▶ _Task brief_: Once you have reviewed the listing below, restate it word for word.

+---+

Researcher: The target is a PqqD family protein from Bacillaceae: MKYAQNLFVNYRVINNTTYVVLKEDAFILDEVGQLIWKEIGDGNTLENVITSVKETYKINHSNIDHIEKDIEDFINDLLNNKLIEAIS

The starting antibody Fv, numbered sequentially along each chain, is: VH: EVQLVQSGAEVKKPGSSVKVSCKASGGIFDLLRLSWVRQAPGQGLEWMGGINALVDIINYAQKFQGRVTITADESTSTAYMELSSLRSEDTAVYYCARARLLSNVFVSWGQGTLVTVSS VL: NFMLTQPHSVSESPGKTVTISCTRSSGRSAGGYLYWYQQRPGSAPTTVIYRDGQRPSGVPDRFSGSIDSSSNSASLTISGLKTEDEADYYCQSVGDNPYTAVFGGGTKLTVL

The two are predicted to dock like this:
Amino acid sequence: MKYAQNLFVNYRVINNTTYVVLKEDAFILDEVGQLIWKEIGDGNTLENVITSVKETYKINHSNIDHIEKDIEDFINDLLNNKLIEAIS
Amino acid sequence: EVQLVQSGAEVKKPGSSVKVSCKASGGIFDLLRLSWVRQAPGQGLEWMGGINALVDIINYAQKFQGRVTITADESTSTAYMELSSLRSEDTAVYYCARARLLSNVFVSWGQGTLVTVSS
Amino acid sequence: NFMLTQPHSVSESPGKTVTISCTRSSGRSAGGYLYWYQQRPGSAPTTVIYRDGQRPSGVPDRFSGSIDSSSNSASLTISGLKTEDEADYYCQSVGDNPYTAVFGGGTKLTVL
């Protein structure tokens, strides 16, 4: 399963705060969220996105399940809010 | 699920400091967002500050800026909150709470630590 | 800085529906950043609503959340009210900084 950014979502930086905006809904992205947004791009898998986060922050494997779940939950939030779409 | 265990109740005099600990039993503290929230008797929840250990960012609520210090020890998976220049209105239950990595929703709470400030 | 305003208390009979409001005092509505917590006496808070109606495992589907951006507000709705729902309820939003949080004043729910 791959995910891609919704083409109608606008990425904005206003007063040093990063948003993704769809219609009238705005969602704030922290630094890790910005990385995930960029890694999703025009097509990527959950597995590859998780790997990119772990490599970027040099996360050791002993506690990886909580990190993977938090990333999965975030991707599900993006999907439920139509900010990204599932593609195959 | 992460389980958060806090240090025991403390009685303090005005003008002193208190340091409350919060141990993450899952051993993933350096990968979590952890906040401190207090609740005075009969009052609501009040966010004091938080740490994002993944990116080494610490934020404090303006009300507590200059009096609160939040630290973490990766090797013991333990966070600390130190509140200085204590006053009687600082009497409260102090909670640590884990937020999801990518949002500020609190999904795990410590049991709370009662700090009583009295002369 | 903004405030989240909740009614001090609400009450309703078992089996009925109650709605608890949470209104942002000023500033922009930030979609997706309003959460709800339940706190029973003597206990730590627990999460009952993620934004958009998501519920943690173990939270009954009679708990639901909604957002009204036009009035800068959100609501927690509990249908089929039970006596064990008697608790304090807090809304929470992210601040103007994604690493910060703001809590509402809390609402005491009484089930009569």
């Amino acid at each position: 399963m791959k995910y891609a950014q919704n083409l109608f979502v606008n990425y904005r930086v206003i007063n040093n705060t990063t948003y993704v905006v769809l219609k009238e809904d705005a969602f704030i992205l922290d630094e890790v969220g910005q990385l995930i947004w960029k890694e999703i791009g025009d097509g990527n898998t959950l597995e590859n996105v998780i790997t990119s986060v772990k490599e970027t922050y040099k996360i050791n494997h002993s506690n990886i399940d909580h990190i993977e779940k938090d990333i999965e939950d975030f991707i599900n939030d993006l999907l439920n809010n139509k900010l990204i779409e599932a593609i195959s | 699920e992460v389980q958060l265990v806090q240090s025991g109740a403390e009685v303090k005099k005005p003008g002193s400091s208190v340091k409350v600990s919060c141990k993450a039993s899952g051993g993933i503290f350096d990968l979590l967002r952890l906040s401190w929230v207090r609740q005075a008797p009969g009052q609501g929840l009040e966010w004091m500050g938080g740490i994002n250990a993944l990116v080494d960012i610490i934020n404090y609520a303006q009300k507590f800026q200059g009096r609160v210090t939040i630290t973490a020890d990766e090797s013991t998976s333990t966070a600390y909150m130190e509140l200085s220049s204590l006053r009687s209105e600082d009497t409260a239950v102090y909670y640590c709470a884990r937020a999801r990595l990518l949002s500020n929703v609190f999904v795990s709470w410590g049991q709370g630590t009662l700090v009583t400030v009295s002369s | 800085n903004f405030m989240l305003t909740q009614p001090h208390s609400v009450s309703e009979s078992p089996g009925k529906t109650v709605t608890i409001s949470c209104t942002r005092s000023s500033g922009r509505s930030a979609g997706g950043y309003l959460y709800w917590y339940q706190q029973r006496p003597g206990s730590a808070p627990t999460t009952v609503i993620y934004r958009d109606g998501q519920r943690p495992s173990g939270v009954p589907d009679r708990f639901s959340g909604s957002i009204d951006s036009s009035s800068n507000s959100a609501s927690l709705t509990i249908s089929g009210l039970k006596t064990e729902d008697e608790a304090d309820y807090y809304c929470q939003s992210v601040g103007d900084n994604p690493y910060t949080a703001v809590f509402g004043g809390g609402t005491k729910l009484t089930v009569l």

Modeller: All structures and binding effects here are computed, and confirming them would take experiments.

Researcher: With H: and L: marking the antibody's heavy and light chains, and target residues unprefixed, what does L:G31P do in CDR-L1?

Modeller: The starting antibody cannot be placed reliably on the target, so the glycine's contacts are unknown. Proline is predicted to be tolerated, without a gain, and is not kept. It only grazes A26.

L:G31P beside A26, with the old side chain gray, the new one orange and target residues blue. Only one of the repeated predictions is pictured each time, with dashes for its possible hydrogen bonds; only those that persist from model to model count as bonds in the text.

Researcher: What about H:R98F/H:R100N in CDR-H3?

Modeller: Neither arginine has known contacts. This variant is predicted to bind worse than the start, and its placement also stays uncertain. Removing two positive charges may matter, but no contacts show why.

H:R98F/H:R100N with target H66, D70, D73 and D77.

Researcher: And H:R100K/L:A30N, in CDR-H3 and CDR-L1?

+---+

▶ _Solution to the exercise_:
Researcher: The target is a PqqD family protein from Bacillaceae: MKYAQNLFVNYRVINNTTYVVLKEDAFILDEVGQLIWKEIGDGNTLENVITSVKETYKINHSNIDHIEKDIEDFINDLLNNKLIEAIS

The starting antibody Fv, numbered sequentially along each chain, is: VH: EVQLVQSGAEVKKPGSSVKVSCKASGGIFDLLRLSWVRQAPGQGLEWMGGINALVDIINYAQKFQGRVTITADESTSTAYMELSSLRSEDTAVYYCARARLLSNVFVSWGQGTLVTVSS VL: NFMLTQPHSVSESPGKTVTISCTRSSGRSAGGYLYWYQQRPGSAPTTVIYRDGQRPSGVPDRFSGSIDSSSNSASLTISGLKTEDEADYYCQSVGDNPYTAVFGGGTKLTVL

The two are predicted to dock like this:
Amino acid sequence: MKYAQNLFVNYRVINNTTYVVLKEDAFILDEVGQLIWKEIGDGNTLENVITSVKETYKINHSNIDHIEKDIEDFINDLLNNKLIEAIS
Amino acid sequence: EVQLVQSGAEVKKPGSSVKVSCKASGGIFDLLRLSWVRQAPGQGLEWMGGINALVDIINYAQKFQGRVTITADESTSTAYMELSSLRSEDTAVYYCARARLLSNVFVSWGQGTLVTVSS
Amino acid sequence: NFMLTQPHSVSESPGKTVTISCTRSSGRSAGGYLYWYQQRPGSAPTTVIYRDGQRPSGVPDRFSGSIDSSSNSASLTISGLKTEDEADYYCQSVGDNPYTAVFGGGTKLTVL
């Protein structure tokens, strides 16, 4: 399963705060969220996105399940809010 | 699920400091967002500050800026909150709470630590 | 800085529906950043609503959340009210900084 950014979502930086905006809904992205947004791009898998986060922050494997779940939950939030779409 | 265990109740005099600990039993503290929230008797929840250990960012609520210090020890998976220049209105239950990595929703709470400030 | 305003208390009979409001005092509505917590006496808070109606495992589907951006507000709705729902309820939003949080004043729910 791959995910891609919704083409109608606008990425904005206003007063040093990063948003993704769809219609009238705005969602704030922290630094890790910005990385995930960029890694999703025009097509990527959950597995590859998780790997990119772990490599970027040099996360050791002993506690990886909580990190993977938090990333999965975030991707599900993006999907439920139509900010990204599932593609195959 | 992460389980958060806090240090025991403390009685303090005005003008002193208190340091409350919060141990993450899952051993993933350096990968979590952890906040401190207090609740005075009969009052609501009040966010004091938080740490994002993944990116080494610490934020404090303006009300507590200059009096609160939040630290973490990766090797013991333990966070600390130190509140200085204590006053009687600082009497409260102090909670640590884990937020999801990518949002500020609190999904795990410590049991709370009662700090009583009295002369 | 903004405030989240909740009614001090609400009450309703078992089996009925109650709605608890949470209104942002000023500033922009930030979609997706309003959460709800339940706190029973003597206990730590627990999460009952993620934004958009998501519920943690173990939270009954009679708990639901909604957002009204036009009035800068959100609501927690509990249908089929039970006596064990008697608790304090807090809304929470992210601040103007994604690493910060703001809590509402809390609402005491009484089930009569």
């Amino acid at each position: 399963m791959k995910y891609a950014q919704n083409l109608f979502v606008n990425y904005r930086v206003i007063n040093n705060t990063t948003y993704v905006v769809l219609k009238e809904d705005a969602f704030i992205l922290d630094e890790v969220g910005q990385l995930i947004w960029k890694e999703i791009g025009d097509g990527n898998t959950l597995e590859n996105v998780i790997t990119s986060v772990k490599e970027t922050y040099k996360i050791n494997h002993s506690n990886i399940d909580h990190i993977e779940k938090d990333i999965e939950d975030f991707i599900n939030d993006l999907l439920n809010n139509k900010l990204i779409e599932a593609i195959s | 699920e992460v389980q958060l265990v806090q240090s025991g109740a403390e009685v303090k005099k005005p003008g002193s400091s208190v340091k409350v600990s919060c141990k993450a039993s899952g051993g993933i503290f350096d990968l979590l967002r952890l906040s401190w929230v207090r609740q005075a008797p009969g009052q609501g929840l009040e966010w004091m500050g938080g740490i994002n250990a993944l990116v080494d960012i610490i934020n404090y609520a303006q009300k507590f800026q200059g009096r609160v210090t939040i630290t973490a020890d990766e090797s013991t998976s333990t966070a600390y909150m130190e509140l200085s220049s204590l006053r009687s209105e600082d009497t409260a239950v102090y909670y640590c709470a884990r937020a999801r990595l990518l949002s500020n929703v609190f999904v795990s709470w410590g049991q709370g630590t009662l700090v009583t400030v009295s002369s | 800085n903004f405030m989240l305003t909740q009614p001090h208390s609400v009450s309703e009979s078992p089996g009925k529906t109650v709605t608890i409001s949470c209104t942002r005092s000023s500033g922009r509505s930030a979609g997706g950043y309003l959460y709800w917590y339940q706190q029973r006496p003597g206990s730590a808070p627990t999460t009952v609503i993620y934004r958009d109606g998501q519920r943690p495992s173990g939270v009954p589907d009679r708990f639901s959340g909604s957002i009204d951006s036009s009035s800068n507000s959100a609501s927690l709705t509990i249908s089929g009210l039970k006596t064990e729902d008697e608790a304090d309820y807090y809304c929470q939003s992210v601040g103007d900084n994604p690493y910060t949080a703001v809590f509402g004043g809390g609402t005491k729910l009484t089930v009569l």

Modeller: All structures and binding effects here are computed, and confirming them would take experiments.

Researcher: With H: and L: marking the antibody's heavy and light chains, and target residues unprefixed, what does L:G31P do in CDR-L1?

Modeller: The starting antibody cannot be placed reliably on the target, so the glycine's contacts are unknown. Proline is predicted to be tolerated, without a gain, and is not kept. It only grazes A26.

L:G31P beside A26, with the old side chain gray, the new one orange and target residues blue. Only one of the repeated predictions is pictured each time, with dashes for its possible hydrogen bonds; only those that persist from model to model count as bonds in the text.

Researcher: What about H:R98F/H:R100N in CDR-H3?

Modeller: Neither arginine has known contacts. This variant is predicted to bind worse than the start, and its placement also stays uncertain. Removing two positive charges may matter, but no contacts show why.

H:R98F/H:R100N with target H66, D70, D73 and D77.

Researcher: And H:R100K/L:A30N, in CDR-H3 and CDR-L1?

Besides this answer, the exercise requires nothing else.